What Does Food Sovereignty Look Like?

The common principle of food sovereignty movements worldwide is the right to democratic participation in the food system. But a prerequisite for realising this right is a ”˜moral universalism' that may sit uncomfortably with its advocates, writes...

July 3, 2009 | Source: Journal of Peasant Studies | by Raj Patel

There is, among those who use the term, a strong sense that while ‘food sovereignty’ might be hard to define, it is the sort of thing one knows when one sees. This is a little unsatisfactory, and this section marks an attempt to put a little more flesh on the concept’s bones, beyond the widely agreed notion that food sovereignty isn’t what we have at the moment. Before introducing the papers that make up the rest of this section, it is worth looking at the etymology of the term ‘food sovereignty’.

It is, admittedly, the first instinct of an uninspired scholar to head toward definitions. I have, far more frequently than I’d care to remember, plundered the Oxford English Dictionary for an authoritative statement of terms against which I then tilted. The problem with food sovereignty is, however, a reverse one. Food sovereignty is, if anything, over defined. There are so many versions of the concept, it is hard to know exactly what it means. The proliferation of overlapping definitions is, however, a symptom of food sovereignty itself, woven into the fabric of food sovereignty by necessity. Since food sovereignty is a call for peoples’ rights to shape and craft food policy, it can hardly be surprising that this right is not used to explore and expand the covering political philosophy. The result of this exploration has sometimes muddled and masked some difficult contradictions within the notion of food sovereignty, and these are contradictions worth exploring.

Before going into those definitions and contradictions, though, it is worth contrasting food sovereignty with the concept against which it has traditionally been ranged – food security. The Food and Agriculture Organization of the United Nations (FAO) has done a fine job of tracking the evolution of ‘food security’ (see FAO 2003), but it is useful to be reminded that the first official definition in 1974 of ‘food security’ was

 the availability at all times of adequate world food supplies of basic foodstuffs to sustain a steady expansion of food consumption and to offset fluctuations in production and prices. (United Nations 1975 cited in FAO 2003)
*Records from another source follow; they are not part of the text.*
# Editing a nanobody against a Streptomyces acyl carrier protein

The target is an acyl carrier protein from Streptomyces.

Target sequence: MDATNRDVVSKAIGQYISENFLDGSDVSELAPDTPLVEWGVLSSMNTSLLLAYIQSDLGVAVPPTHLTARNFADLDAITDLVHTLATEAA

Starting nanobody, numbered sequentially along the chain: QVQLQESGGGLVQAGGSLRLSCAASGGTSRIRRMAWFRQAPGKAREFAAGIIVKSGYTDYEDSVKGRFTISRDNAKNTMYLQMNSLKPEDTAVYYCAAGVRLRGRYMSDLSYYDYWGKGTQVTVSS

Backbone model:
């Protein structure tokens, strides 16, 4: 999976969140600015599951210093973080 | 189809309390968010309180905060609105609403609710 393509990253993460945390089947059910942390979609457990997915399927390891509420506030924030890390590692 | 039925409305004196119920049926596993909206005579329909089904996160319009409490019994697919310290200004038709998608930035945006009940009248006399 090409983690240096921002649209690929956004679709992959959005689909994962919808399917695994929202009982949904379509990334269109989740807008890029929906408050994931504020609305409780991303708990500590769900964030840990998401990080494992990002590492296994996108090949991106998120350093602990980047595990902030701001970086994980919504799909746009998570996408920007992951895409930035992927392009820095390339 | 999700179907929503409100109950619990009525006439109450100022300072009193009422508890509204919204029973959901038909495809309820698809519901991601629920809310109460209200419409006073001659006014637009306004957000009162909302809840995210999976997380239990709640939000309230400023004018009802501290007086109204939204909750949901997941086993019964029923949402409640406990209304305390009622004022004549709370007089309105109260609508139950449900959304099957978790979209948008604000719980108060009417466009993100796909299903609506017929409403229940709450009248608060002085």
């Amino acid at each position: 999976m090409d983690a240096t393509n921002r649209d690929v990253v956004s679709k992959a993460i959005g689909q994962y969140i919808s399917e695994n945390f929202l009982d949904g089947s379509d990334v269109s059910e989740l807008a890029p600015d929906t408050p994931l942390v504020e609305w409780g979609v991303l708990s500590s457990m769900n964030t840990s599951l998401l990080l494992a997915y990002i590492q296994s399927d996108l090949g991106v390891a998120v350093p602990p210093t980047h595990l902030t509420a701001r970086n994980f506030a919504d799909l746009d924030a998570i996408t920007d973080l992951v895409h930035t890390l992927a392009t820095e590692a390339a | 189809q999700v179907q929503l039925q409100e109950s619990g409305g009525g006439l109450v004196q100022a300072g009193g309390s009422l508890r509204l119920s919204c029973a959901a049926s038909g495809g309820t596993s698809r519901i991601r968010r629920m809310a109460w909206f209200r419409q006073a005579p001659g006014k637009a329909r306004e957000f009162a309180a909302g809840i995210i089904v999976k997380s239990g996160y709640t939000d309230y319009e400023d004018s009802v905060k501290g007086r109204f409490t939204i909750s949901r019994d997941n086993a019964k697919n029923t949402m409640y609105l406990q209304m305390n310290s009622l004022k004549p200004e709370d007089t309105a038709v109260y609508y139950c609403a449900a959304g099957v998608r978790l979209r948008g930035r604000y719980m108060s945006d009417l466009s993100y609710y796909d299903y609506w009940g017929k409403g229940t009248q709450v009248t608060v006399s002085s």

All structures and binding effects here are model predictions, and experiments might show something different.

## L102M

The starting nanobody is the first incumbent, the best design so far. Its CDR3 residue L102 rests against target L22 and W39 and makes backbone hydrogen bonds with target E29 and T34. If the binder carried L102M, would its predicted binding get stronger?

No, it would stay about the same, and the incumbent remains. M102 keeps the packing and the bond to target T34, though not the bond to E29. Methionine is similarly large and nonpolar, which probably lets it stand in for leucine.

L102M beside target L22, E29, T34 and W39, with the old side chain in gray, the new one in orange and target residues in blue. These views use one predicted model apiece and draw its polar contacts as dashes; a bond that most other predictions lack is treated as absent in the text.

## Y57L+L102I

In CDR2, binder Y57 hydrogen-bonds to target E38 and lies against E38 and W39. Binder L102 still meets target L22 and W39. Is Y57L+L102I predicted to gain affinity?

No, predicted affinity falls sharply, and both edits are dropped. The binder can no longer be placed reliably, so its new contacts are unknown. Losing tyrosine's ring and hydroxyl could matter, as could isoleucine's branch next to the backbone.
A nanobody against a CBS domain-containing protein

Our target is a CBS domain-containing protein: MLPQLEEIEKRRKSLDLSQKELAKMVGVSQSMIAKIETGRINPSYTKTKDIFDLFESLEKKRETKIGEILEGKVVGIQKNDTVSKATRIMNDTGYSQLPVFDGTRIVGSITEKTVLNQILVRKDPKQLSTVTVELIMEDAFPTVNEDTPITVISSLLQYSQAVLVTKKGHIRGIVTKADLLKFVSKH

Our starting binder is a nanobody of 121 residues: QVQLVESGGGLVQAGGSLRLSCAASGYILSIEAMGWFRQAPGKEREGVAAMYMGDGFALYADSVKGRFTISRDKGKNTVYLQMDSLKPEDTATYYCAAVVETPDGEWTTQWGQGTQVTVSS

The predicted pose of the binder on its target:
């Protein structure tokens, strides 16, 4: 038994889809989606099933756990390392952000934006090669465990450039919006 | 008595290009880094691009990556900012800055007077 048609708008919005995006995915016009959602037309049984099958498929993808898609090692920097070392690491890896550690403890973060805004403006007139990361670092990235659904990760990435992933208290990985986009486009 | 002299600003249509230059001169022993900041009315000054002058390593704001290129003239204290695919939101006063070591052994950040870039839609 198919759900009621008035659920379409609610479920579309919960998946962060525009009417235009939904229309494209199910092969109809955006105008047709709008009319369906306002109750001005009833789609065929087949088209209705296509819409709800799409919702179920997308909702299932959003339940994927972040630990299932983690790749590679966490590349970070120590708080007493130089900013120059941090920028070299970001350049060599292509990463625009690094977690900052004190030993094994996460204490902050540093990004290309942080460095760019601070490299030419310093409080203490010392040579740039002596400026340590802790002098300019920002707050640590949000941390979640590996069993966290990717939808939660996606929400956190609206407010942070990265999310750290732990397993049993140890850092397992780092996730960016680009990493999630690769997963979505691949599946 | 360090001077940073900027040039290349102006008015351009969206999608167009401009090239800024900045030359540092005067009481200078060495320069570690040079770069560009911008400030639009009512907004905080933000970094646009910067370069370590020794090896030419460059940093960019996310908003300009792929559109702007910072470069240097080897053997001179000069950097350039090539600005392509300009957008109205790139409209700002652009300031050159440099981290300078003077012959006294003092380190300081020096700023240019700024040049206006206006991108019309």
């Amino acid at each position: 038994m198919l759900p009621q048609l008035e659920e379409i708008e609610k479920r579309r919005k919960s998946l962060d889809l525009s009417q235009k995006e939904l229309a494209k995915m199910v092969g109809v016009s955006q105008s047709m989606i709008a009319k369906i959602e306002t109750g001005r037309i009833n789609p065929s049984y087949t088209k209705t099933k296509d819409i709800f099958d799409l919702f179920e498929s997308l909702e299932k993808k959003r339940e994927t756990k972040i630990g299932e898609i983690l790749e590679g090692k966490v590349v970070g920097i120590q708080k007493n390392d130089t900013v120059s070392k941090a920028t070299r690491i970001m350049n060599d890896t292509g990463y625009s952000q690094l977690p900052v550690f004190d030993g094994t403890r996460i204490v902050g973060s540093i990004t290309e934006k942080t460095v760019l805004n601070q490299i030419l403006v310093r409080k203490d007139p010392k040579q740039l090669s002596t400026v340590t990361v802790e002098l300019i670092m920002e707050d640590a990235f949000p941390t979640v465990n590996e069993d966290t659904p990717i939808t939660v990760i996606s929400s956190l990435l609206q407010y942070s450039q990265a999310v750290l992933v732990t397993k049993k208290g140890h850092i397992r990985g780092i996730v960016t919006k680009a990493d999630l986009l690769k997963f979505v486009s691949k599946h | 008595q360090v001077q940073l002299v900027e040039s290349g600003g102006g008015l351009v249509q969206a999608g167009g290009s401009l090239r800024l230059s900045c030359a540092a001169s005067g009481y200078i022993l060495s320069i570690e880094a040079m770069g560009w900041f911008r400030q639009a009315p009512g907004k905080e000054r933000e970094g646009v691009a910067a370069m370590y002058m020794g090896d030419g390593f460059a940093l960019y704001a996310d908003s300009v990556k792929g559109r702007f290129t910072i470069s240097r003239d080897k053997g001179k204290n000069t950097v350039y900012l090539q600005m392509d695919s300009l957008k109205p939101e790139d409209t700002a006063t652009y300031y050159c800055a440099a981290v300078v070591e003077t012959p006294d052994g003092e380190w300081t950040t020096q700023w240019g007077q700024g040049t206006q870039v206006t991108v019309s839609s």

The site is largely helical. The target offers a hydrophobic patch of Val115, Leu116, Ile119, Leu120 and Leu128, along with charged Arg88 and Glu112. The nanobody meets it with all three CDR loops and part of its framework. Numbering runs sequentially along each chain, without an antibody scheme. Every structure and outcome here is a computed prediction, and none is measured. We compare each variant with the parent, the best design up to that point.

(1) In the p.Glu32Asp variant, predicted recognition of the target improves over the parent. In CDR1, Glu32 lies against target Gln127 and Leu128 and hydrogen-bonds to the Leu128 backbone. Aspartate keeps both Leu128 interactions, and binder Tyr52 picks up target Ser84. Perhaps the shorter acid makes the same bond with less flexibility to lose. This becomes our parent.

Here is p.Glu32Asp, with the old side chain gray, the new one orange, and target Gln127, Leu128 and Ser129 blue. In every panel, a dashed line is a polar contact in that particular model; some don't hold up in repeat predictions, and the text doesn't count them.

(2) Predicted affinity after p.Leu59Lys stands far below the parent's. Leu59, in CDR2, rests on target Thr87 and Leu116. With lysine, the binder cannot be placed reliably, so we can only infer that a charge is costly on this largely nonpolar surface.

The utility of the term in 1974 derived from its political economic context, in the midst of the Sahelian famine, at the zenith of demands for a New International Economic Order, and the peak of Third Worldist power, which had already succeeded in establishing the United Nations Conference on Trade and Development (UNCTAD) as a bastion of commodity price stabilisation (Rajagopal 2000). In such a context, when states were the sole authors of the definition, and when there was a technocratic faith in the ability of states to redistribute resources if the resources could only be made available, it made sense to talk about sufficient world supplies, and for the primary concern of the term’s authors to lie in price stabilisation. Compare the language and priorities reflected in the early 1970s definition to this more recent one:

 Food security [is] a situation that exists when all people, at all times, have physical, social and economic access to sufficient, safe and nutritious food that meets their dietary needs and food preferences for an active and healthy life. (FAO 2001 cited in FAO 2003)
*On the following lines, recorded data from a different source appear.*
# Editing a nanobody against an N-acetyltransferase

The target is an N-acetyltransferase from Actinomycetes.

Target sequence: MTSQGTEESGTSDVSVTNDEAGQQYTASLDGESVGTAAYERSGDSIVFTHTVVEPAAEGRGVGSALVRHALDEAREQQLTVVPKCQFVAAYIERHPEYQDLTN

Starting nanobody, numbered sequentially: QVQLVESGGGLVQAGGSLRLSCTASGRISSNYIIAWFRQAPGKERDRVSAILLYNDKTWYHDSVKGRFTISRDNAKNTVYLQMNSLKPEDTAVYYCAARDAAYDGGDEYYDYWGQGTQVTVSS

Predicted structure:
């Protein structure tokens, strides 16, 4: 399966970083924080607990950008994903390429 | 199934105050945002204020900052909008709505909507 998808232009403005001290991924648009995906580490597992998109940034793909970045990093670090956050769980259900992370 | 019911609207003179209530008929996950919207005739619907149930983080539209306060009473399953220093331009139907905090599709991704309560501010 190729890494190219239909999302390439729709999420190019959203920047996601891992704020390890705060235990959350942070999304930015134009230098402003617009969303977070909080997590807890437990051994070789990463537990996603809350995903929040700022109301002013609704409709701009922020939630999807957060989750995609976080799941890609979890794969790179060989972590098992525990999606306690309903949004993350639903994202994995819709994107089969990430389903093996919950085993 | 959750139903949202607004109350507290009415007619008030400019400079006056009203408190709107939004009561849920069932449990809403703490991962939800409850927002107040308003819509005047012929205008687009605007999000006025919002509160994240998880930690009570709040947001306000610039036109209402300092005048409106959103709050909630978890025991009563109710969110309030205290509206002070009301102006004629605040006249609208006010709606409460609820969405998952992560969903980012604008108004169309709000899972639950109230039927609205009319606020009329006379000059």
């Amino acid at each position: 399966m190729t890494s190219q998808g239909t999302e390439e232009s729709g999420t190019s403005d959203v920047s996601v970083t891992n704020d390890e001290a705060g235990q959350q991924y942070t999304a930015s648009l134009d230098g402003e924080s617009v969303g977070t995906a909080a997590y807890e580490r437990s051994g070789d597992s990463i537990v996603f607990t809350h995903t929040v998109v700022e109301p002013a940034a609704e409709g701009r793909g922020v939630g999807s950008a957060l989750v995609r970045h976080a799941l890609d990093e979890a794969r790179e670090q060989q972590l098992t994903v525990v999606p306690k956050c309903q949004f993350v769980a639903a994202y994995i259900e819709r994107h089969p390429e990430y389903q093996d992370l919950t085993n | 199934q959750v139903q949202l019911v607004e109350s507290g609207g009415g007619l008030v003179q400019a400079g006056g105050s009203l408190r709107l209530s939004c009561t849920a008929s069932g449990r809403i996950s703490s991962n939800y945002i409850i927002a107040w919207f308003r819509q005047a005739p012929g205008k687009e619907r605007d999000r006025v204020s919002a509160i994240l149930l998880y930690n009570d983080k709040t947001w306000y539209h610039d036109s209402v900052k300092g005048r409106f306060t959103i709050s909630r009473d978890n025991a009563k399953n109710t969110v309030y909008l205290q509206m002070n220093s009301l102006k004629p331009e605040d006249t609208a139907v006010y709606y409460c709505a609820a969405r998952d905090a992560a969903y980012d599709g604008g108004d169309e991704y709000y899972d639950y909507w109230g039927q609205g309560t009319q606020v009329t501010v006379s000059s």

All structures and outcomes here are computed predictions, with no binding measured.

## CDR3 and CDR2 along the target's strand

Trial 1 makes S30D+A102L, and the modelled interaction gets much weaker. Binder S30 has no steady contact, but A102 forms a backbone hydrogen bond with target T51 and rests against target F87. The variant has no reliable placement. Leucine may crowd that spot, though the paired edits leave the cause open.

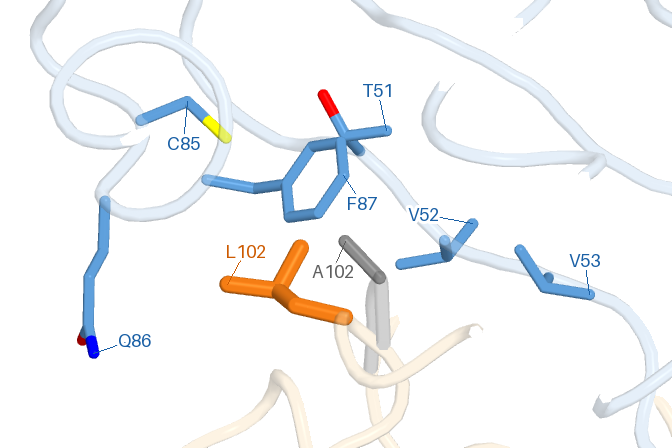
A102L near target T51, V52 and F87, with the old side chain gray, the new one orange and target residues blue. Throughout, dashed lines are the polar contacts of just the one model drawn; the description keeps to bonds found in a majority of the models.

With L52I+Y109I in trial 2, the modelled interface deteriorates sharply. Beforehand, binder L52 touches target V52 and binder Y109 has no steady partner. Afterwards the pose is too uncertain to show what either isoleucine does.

The source for this definition was The State of Food Insecurity 2001, and herein lies some of the tale in the widening gyre of ‘food security’. The definition in 2001 was altogether more sweeping. While it marked the success of activists and the NGO and policymaking community to both enlarge the community of authors of such statements to include non-state actors and to shift the discussion away from production issues toward broader social concerns, it was also an intervention in a very different world and series of debates. No longer was there a Non-Aligned Movement. Nor was there, at least in the world of state-level diplomacy, the possibility of an alternative to US-style neoliberal capitalism. It was an intervention at a time when neoliberal triumphalism could be seen in the break away from a commitment to the full meeting of human rights, to the watered down Millennium Development Goals, which provided, under the mantle of ‘realistically achievable goals’, a much more elastic time frame for the achievement of goals that were intended by the authors of such goals to be delivered with all due haste. The early 2000s was also a time when the institutions originally created to fight hunger, such as the Food and Agriculture Organization of the United Nations, were looking increasingly irrelevant and cosmetic in the decision making around hunger policy. The expansion of the definition of food security in 2001, in other words, was both a cause and consequence of its increasing irrelevance as a guiding concept in the shaping of international food production and consumption priorities.
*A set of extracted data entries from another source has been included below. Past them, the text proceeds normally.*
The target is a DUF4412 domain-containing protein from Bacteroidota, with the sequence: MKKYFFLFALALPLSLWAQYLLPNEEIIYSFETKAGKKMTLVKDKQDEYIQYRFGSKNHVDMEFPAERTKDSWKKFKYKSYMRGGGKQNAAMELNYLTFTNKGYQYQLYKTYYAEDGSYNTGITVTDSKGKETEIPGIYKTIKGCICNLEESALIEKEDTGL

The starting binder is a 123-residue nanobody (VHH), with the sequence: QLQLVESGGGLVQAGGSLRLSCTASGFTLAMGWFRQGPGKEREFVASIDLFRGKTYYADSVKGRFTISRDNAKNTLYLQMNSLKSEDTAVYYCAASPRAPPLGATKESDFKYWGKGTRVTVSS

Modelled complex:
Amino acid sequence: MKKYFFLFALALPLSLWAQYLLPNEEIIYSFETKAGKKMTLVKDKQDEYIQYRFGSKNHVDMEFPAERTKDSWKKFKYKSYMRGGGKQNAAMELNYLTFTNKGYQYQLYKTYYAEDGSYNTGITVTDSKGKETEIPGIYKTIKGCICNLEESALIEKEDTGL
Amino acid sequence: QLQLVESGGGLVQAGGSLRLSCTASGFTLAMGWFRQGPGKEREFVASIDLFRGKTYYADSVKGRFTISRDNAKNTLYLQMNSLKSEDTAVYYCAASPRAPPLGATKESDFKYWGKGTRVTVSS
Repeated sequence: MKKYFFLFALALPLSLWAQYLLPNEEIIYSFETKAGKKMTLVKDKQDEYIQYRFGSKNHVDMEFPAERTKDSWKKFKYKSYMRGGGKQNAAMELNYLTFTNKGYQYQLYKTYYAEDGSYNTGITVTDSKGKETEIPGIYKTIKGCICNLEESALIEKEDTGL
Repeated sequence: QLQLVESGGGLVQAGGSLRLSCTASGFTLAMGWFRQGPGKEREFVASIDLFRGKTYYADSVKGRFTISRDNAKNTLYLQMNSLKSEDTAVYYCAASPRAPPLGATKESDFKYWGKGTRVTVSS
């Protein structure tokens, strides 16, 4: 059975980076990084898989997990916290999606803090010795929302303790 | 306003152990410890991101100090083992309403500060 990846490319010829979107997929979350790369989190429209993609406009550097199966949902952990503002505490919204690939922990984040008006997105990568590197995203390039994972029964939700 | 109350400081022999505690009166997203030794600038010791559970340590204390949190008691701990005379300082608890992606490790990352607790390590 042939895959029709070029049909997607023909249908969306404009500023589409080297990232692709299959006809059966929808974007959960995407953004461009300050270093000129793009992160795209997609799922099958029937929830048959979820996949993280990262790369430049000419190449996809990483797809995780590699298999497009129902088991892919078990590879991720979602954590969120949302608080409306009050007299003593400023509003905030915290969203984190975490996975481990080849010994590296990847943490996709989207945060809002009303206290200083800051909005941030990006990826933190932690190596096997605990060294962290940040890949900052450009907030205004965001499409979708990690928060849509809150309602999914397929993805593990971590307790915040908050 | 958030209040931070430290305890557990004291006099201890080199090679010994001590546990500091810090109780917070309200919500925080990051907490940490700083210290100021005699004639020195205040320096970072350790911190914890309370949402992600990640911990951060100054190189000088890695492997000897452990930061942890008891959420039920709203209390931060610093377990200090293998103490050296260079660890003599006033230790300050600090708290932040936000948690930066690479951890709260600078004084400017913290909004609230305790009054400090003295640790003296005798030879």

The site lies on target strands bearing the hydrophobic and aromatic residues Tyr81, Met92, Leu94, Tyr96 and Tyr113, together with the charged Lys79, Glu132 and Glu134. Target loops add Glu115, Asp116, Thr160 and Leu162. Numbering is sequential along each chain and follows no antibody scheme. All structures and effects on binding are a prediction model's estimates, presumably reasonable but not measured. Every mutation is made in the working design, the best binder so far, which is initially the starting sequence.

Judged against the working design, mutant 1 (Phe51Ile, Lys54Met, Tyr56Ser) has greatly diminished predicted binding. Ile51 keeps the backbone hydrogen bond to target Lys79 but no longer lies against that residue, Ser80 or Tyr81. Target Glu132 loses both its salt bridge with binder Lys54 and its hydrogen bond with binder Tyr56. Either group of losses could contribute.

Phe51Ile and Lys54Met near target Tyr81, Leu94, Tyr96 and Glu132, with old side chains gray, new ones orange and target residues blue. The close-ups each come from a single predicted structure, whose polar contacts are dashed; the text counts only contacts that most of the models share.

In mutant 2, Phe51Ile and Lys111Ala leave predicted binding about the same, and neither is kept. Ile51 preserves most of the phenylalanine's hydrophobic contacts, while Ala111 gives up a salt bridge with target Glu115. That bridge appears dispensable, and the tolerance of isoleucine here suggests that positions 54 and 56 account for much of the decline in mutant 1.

While harsh, this assessment is not unreasonable. The terms on which food is, or is not, made available by the international community has been taken away from institutions that might be oriented by concerns of ‘food security’, and given to the market, which is guided by an altogether different calculus. It is, then, possible to tell a coherent story of the evolution of ‘food security’ by using the term as a mirror of international political economy. But that story is not one in which capital is dominant -‘food security’ moved from being simply about producing and distributing food, to a whole nexus of concerns around nutrition, social control, and public health. In no small part, that broadening was a direct result of the leadership taken by Via Campesina to introduce at the World Food Summit in 1996 the idea of ‘food sovereignty’, a term that was very specifically intended as a foil to the prevailing notions of food security.